“Send-time optimization” is one of those features that every SMS platform claims and almost none of them do well. Most are glorified time-zone splitters: they look at where the recipient lives and pick something between 10am and 2pm. That's not optimization; it's a default.
The interesting question isn't “when do people generally reply to texts?” It's “when does this person reply to your texts?”
What we actually do
Treply's send-time model is per-recipient and per-sender. For each contact, we look at the last 12 months of inbound responses to your organization — replies, link clicks, opt-ins, conversions — and compute a posterior probability distribution over hour-of-day. We then pick a 6-minute window inside that distribution where we're 80% confident the recipient is actively using their phone.
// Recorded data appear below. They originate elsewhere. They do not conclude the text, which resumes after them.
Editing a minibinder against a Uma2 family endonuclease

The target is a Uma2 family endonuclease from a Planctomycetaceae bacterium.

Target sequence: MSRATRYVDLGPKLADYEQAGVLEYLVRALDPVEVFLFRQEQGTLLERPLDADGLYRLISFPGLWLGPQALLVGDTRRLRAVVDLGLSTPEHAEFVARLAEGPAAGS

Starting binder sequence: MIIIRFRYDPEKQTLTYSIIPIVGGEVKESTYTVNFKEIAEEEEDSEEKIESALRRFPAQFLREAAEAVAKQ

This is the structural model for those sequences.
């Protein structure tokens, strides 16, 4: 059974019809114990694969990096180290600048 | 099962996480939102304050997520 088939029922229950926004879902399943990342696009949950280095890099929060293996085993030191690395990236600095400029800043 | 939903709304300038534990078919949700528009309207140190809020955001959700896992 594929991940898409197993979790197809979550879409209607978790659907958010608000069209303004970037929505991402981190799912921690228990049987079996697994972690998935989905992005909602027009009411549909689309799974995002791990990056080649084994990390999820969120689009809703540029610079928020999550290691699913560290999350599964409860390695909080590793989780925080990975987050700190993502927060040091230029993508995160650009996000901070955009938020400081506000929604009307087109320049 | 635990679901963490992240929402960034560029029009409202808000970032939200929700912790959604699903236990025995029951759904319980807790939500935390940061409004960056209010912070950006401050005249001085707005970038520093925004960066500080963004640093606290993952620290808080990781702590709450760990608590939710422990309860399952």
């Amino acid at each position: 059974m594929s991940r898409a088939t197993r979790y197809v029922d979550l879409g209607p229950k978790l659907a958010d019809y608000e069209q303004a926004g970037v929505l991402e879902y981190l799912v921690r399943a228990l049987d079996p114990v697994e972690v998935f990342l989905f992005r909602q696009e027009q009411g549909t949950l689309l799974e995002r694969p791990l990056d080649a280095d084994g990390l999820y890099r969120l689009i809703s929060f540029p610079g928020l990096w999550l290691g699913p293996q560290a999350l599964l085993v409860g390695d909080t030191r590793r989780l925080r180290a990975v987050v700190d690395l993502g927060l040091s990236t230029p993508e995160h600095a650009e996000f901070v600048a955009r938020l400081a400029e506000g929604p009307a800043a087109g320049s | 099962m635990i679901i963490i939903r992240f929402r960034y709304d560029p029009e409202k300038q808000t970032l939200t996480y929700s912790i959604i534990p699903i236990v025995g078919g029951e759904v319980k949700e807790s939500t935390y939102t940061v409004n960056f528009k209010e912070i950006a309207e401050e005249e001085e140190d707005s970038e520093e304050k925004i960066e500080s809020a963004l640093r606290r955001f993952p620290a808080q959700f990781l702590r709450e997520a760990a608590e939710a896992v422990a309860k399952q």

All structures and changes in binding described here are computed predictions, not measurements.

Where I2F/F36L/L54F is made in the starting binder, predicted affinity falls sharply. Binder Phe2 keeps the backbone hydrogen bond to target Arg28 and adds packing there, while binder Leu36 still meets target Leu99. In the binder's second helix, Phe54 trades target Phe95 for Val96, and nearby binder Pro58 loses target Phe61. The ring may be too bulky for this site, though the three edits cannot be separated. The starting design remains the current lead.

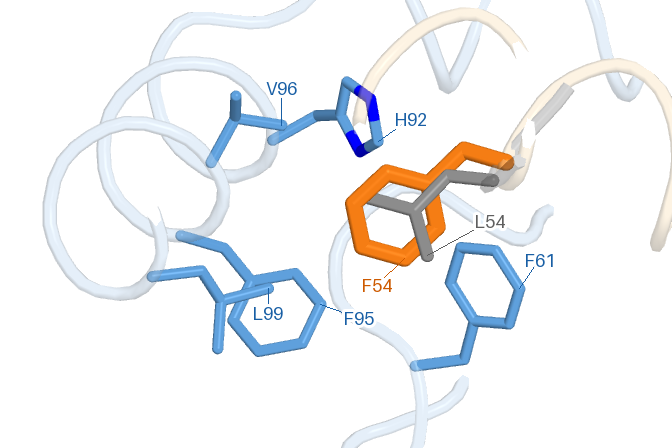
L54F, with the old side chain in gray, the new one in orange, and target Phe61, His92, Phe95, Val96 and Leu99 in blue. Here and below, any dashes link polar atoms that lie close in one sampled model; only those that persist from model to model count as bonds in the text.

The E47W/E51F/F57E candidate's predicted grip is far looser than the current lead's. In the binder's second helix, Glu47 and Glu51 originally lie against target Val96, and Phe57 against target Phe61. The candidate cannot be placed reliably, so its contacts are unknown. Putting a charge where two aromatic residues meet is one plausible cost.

For new contacts (no response history), we fall back to a cohort model — same age range, same geography, same source channel — until we have enough first-party signal to switch.
Why 6 minutes
Carrier throughput. If you tell Treply “send 200,000 messages, each at the recipient's perfect minute,” you'll exceed per-second sending caps and the carrier will throttle you, scattering your perfect-minute sends across a much bigger window. We pre-bucket into 6-minute windows so we can plan throughput against your assigned codes and stay inside carrier rate limits.
Does it work?
On A/B tests against time-zone-only baselines, send-time optimization adds 11-14% to reply rates and 6-9% to attributed revenue. The effect is biggest for promotional messages and smallest for transactional alerts (which people respond to whenever they hit them).
What it doesn't do
Send-time optimization is not a substitute for sending less or sending better. If your message reads as a mass-blast, the perfect minute won't save it. Order of impact: cohort > copy > send time. We just thought you should know that we're doing the third one properly.